Epiphany Erection
/I don’t have a penis. I don’t know for sure, but I think it’s one of the qualities that attracted Tighe to me many, many years ago.
I don’t even know what it’s like to have a penis. Nor do I know what an erection feels like. But I’ve been around enough penises—peni?—to know that erections come at inconvenient times.
Like at church. On Epiphany Sunday.
Because I guess that happens. In fact, I know that happens. To Sam anyway.
And so this Sunday at church, we were seated next to Tighe’s grandparents, down the row from one of Tighe’s uncles, his wife and their two daughters, and immediately behind another uncle, aunt, and cousin. Oh, good—a totally anonymous setting.
Just as we were removing our coats and getting settled in the pew, Sam made that announcement to me.
“My penis is big!”
“What?” I whispered back, kneeling down to his face.
The processional song was loud and I wasn’t sure I had heard him correctly.
“My penis is big!”
Okay, that was exactly what I had thought he said.
“Do you need to pee? Should we go to the bathroom?”
“NO! My penis is big, my penis is big!”
He wasn’t bragging, he was distressed. He had an erection that was bothering him, pressing up against the zipper on his corduroy pants. He needed help.
From my seat in the pew, I tugged on Tighe’s jacket for back-up. This was a father-son problem. Not my domain.
“I think we need to get him out of here!”
I handed him to Tighe just as the music was ending.
Oh, good, I thought, now Tighe will be able to hear him. And so will this half of the church.
“My penis is big! I have a big penis!”
Louder. Obviously. Why has he never learned to whisper?
“Ok, it’ll go down,” Tighe murmured to him. “Think about baseball.”
“No! It’s big! I have a big penis!” He was even louder this time, getting increasingly desperate.
“Sshhh!” Tighe looked down the row in both directions, trying to determine the quickest escape route while I tried to stifle my laughs.
“My penis is big!”
Sam was at a full-on hysterical screech now.
As Tighe carted him away and out of the sanctuary, the frenzied shrieks faded to the point that the only word I could still make out was…penis.
Of course.
In the lobby, Tighe got creative trying to help our distraught son.
“Okay, Sam. Try and run around.”
“No!
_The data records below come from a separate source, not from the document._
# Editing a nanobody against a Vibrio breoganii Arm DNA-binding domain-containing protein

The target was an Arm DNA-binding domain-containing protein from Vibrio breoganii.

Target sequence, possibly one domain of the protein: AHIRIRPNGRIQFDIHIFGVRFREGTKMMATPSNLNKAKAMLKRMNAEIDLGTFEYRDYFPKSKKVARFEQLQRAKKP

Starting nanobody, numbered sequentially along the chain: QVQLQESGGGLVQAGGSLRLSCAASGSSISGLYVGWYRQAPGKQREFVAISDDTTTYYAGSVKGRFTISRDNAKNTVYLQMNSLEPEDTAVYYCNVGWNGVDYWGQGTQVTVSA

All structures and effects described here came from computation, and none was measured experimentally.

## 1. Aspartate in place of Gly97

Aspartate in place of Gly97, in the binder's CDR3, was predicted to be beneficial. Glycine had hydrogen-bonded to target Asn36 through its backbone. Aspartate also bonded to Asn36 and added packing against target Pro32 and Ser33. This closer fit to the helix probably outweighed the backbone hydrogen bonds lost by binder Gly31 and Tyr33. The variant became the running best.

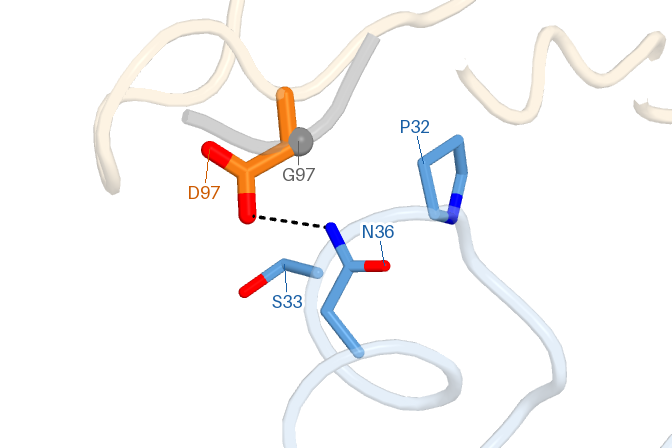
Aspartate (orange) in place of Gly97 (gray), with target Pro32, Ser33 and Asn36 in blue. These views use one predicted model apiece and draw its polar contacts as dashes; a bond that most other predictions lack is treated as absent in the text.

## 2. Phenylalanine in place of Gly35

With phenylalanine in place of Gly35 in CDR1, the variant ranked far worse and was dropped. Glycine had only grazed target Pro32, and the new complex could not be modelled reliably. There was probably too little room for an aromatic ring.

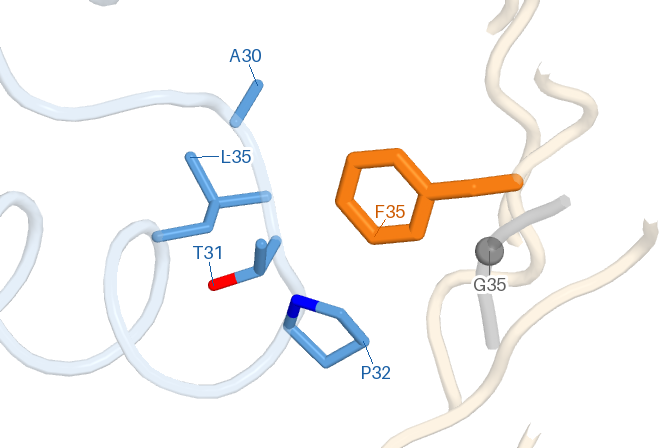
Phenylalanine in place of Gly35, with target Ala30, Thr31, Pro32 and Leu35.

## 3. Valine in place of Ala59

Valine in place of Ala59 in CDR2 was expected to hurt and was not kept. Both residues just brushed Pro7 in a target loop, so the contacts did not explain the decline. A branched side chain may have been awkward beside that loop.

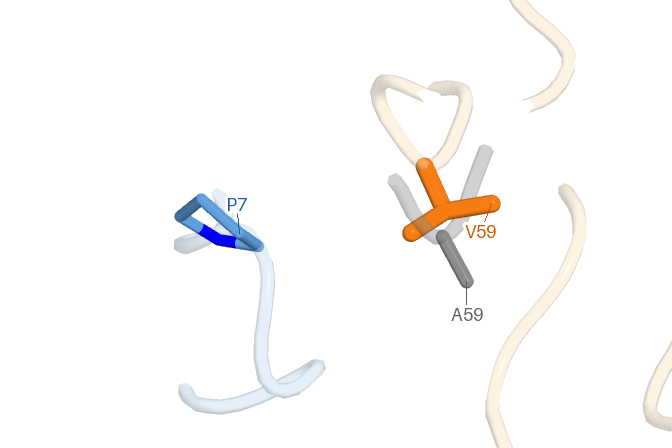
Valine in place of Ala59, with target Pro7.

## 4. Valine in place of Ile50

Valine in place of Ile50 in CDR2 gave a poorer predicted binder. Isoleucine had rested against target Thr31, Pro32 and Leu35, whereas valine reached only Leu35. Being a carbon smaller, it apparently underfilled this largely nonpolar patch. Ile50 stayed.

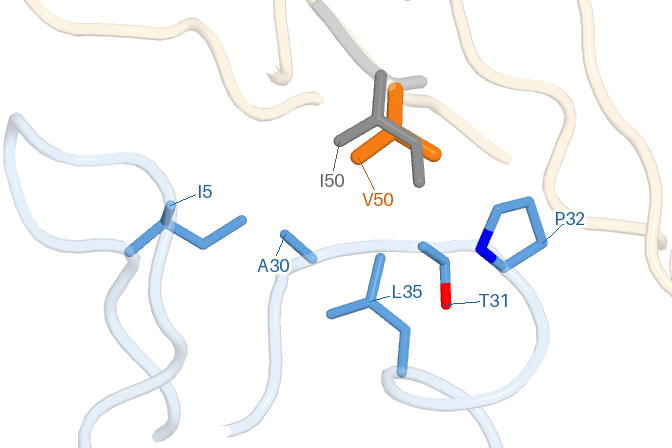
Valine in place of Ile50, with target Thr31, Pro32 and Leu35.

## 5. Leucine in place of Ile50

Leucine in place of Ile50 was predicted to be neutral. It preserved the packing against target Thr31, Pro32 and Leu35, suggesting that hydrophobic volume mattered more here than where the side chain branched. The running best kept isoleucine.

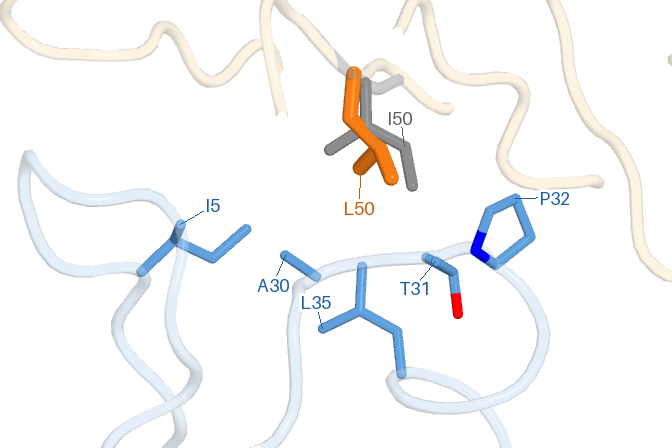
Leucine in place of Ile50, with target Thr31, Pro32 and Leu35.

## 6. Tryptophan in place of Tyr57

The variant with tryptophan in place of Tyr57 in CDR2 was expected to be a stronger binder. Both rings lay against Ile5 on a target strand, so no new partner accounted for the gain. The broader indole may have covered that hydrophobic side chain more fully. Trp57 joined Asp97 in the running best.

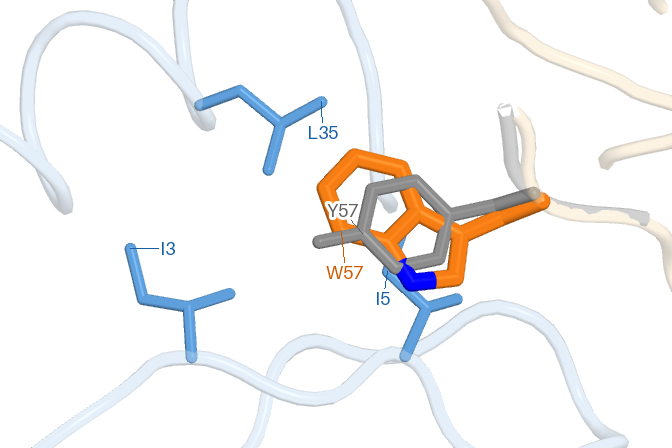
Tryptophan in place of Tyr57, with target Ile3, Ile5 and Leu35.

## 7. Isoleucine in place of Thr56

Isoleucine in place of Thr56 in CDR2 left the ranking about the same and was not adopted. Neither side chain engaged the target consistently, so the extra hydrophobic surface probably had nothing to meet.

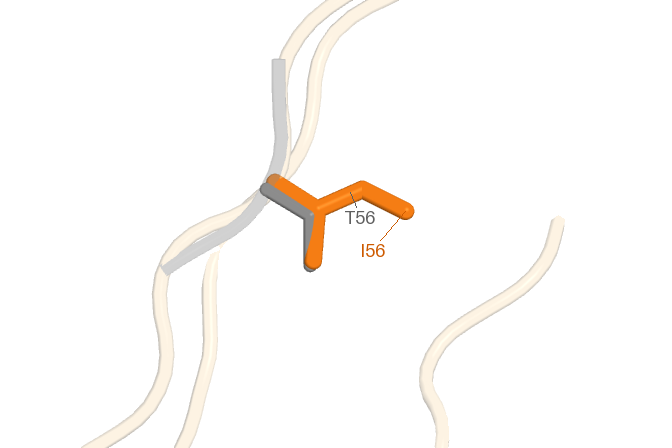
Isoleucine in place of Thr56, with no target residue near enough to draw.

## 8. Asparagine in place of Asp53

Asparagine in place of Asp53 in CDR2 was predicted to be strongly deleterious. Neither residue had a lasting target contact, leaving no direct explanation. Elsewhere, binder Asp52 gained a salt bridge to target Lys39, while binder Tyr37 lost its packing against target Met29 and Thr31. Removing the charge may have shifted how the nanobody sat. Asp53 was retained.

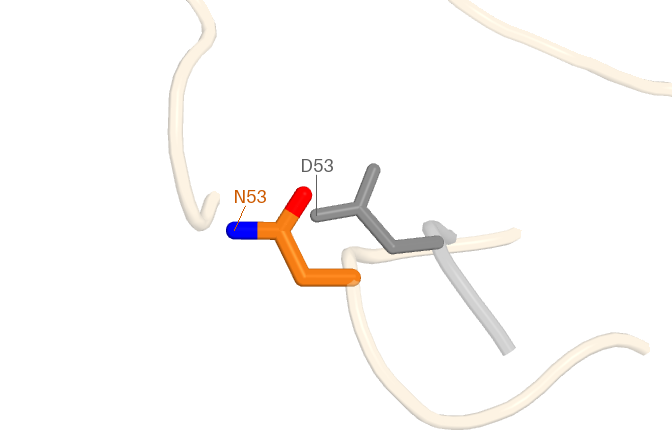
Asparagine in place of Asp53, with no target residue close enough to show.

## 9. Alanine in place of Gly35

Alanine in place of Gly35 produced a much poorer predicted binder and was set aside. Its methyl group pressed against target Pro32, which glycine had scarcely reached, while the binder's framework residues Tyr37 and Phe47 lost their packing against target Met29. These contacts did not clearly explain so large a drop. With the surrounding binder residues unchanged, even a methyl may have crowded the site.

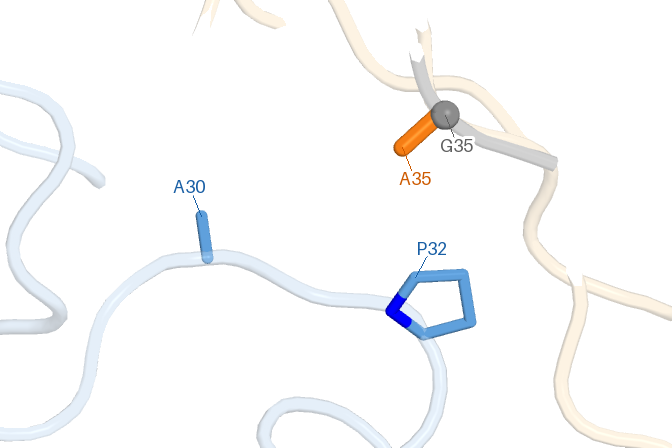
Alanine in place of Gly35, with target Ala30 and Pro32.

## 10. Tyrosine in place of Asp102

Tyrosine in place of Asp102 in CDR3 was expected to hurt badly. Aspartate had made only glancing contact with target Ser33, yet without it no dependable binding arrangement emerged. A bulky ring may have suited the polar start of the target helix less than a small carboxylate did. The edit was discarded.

It’s big, my penis is big!” He was getting teary now—relieved that someone was listening to him, but frustrated that that cellular skyscraper remained in his pants.
He dragged him to the empty bathroom by the main doors.
“Let’s try and pee,” Tighe advised, helping him unfasten his pants.
“No, I not have to pee!”
Regardless he peed, and as he did so, Tighe commented, “See? It’s not that big.”
“Yes, it is. My penis is big.”
That time it sounded like a brag.
They returned to us in the pew, so Tighe could meditate on Jesus or whatever and Sam could ingest some fruit snacks, color on himself with marker, and wrestle on the floor with Nate.
During the passing of the peace just before communion, I leaned into Tighe’s grandmother who was seated next to me.
“Could you hear what Sam was saying before Tighe took him out?”
“Did he say what I think he was saying?”
I smiled sheepishly and nodded. I think my cheeks even reddened.
“It’s okay,” she said. “God gives us children to keep us humble.”
What an epiphany.
In the lobby after mass had ended, we were recounting the blood flow problem in Sam’s pants when Tighe’s aunt put everything in perspective.
“Well, at least it wasn’t Tighe yelling that.”
So true. Those days are surely over.